Updated: Jul 2, 2026

Closed-loop Neuro-robotic Experiments to Test Computational Properties of Neuronal Networks
11:18

Closed-loop Neuro-robotic Experiments to Test Computational Properties of Neuronal Networks

Published on: March 2, 2015

A modified LAMSTAR neural network and its applications.

Nathan C Schneider1, Daniel Graupe

  • 1Department of Electrical and Computer Engineering, University of Illinois, Chicago, IL 60607, USA. nschne2@uic.edu

International Journal of Neural Systems
|September 4, 2008
PubMed
Summary
This summary is machine-generated.

This study enhances the Large Memory Storage And Retrieval (LAMSTAR) neural network to better incorporate rare events in decision-making.
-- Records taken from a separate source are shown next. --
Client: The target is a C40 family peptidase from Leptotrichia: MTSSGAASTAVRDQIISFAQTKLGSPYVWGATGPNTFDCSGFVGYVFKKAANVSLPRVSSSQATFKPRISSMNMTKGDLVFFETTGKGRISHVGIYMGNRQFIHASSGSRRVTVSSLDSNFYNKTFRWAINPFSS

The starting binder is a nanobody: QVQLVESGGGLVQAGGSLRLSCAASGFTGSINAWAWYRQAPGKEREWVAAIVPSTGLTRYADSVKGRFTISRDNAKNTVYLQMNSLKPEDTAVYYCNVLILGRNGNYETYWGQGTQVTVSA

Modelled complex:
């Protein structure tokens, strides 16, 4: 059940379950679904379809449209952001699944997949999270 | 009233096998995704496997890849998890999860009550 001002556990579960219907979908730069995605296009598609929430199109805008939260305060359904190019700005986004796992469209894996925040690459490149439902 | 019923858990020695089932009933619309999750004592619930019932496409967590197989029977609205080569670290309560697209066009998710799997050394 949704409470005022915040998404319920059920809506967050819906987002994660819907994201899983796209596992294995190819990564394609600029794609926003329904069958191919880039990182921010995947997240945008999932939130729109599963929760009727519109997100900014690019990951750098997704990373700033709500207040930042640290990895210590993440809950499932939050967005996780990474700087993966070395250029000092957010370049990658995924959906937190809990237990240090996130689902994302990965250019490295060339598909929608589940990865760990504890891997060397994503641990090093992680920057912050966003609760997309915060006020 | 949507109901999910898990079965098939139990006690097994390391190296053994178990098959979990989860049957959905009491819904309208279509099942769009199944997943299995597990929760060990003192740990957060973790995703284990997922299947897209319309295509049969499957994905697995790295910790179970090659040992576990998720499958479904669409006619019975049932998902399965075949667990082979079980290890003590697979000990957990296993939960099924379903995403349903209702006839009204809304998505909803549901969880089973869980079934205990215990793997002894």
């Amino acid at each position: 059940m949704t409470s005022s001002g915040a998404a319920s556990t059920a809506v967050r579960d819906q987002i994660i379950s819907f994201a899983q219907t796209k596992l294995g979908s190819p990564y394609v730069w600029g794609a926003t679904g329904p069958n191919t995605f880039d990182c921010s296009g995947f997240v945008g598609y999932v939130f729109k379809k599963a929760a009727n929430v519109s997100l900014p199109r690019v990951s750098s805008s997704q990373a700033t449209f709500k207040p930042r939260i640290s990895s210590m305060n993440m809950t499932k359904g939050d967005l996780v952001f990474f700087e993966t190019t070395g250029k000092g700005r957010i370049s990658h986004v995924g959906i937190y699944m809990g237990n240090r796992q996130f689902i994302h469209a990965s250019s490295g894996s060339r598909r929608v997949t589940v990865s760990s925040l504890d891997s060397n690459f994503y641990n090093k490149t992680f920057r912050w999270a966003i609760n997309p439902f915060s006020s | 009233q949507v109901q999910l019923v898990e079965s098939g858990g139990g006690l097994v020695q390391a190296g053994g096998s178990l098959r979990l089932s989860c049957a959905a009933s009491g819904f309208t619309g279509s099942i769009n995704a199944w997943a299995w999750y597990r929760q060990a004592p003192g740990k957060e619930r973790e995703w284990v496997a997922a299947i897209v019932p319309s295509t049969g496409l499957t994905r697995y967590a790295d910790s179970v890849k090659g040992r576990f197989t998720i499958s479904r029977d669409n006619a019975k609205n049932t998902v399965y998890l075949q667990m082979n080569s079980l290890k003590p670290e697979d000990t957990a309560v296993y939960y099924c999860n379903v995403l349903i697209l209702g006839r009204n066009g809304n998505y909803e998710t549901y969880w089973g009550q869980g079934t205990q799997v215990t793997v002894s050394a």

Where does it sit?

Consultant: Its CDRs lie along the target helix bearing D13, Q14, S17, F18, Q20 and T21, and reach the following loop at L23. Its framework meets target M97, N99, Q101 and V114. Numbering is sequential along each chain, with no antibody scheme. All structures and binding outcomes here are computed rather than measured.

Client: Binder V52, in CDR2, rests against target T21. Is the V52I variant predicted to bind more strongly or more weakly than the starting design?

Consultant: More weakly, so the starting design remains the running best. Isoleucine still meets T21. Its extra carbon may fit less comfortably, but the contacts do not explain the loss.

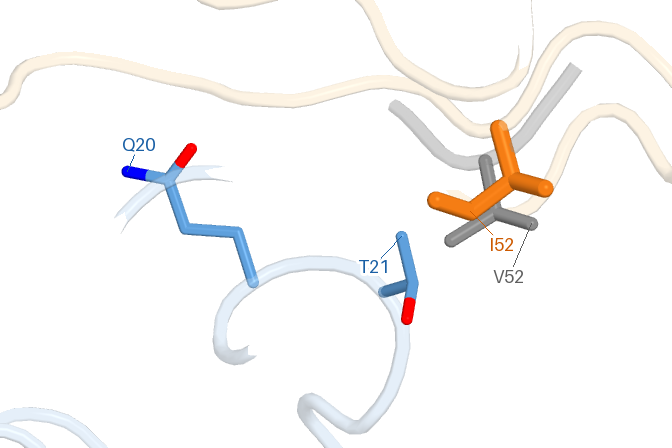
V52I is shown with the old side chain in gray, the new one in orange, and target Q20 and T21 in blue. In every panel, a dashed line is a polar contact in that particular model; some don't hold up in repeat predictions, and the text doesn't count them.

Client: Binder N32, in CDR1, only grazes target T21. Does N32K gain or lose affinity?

The modified network provides a confidence measure for selecting optimal solutions in financial forecasting.

Related Experiment Videos

Last Updated: Jul 2, 2026

Closed-loop Neuro-robotic Experiments to Test Computational Properties of Neuronal Networks
11:18

Closed-loop Neuro-robotic Experiments to Test Computational Properties of Neuronal Networks

Published on: March 2, 2015

Area of Science:

  • Artificial Intelligence
  • Machine Learning
  • Computational Neuroscience

Background:

  • The LArge Memory STorage And Retrieval (LAMSTAR) neural network is a powerful tool for complex pattern recognition.
  • Traditional neural networks may struggle to adequately weight rare events in decision-making processes.
  • Accurate financial forecasting requires robust models that can handle diverse and potentially infrequent data points.

Purpose of the Study:

  • To modify the LAMSTAR neural network to give greater influence to rare events in decision-making.
  • To introduce a confidence measure for comparing network inputs and selecting optimal solutions.
  • To apply the enhanced LAMSTAR network to a real-world financial forecasting challenge.

Main Methods:

  • Modification of the LAMSTAR neural network architecture.
  • Development of a novel decision-making algorithm prioritizing strongly biased rare events.
  • Implementation of a confidence scoring system for evaluating network outputs.
  • Application and testing of the modified network on financial market data.

Main Results:

  • The modified LAMSTAR network effectively incorporates rare events, improving decision-making accuracy.
  • A reliable confidence measure was successfully introduced, enabling better solution selection.
  • The enhanced network demonstrated promising performance in financial forecasting tasks.
  • The modification allows for a more nuanced interpretation of network outputs.

Conclusions:

  • The modified LAMSTAR network offers an improved approach for handling rare events in neural network applications.
  • The introduced confidence measure enhances the utility of the network for practical decision support.
  • This research provides a valuable advancement for AI-driven financial forecasting and similar complex problems.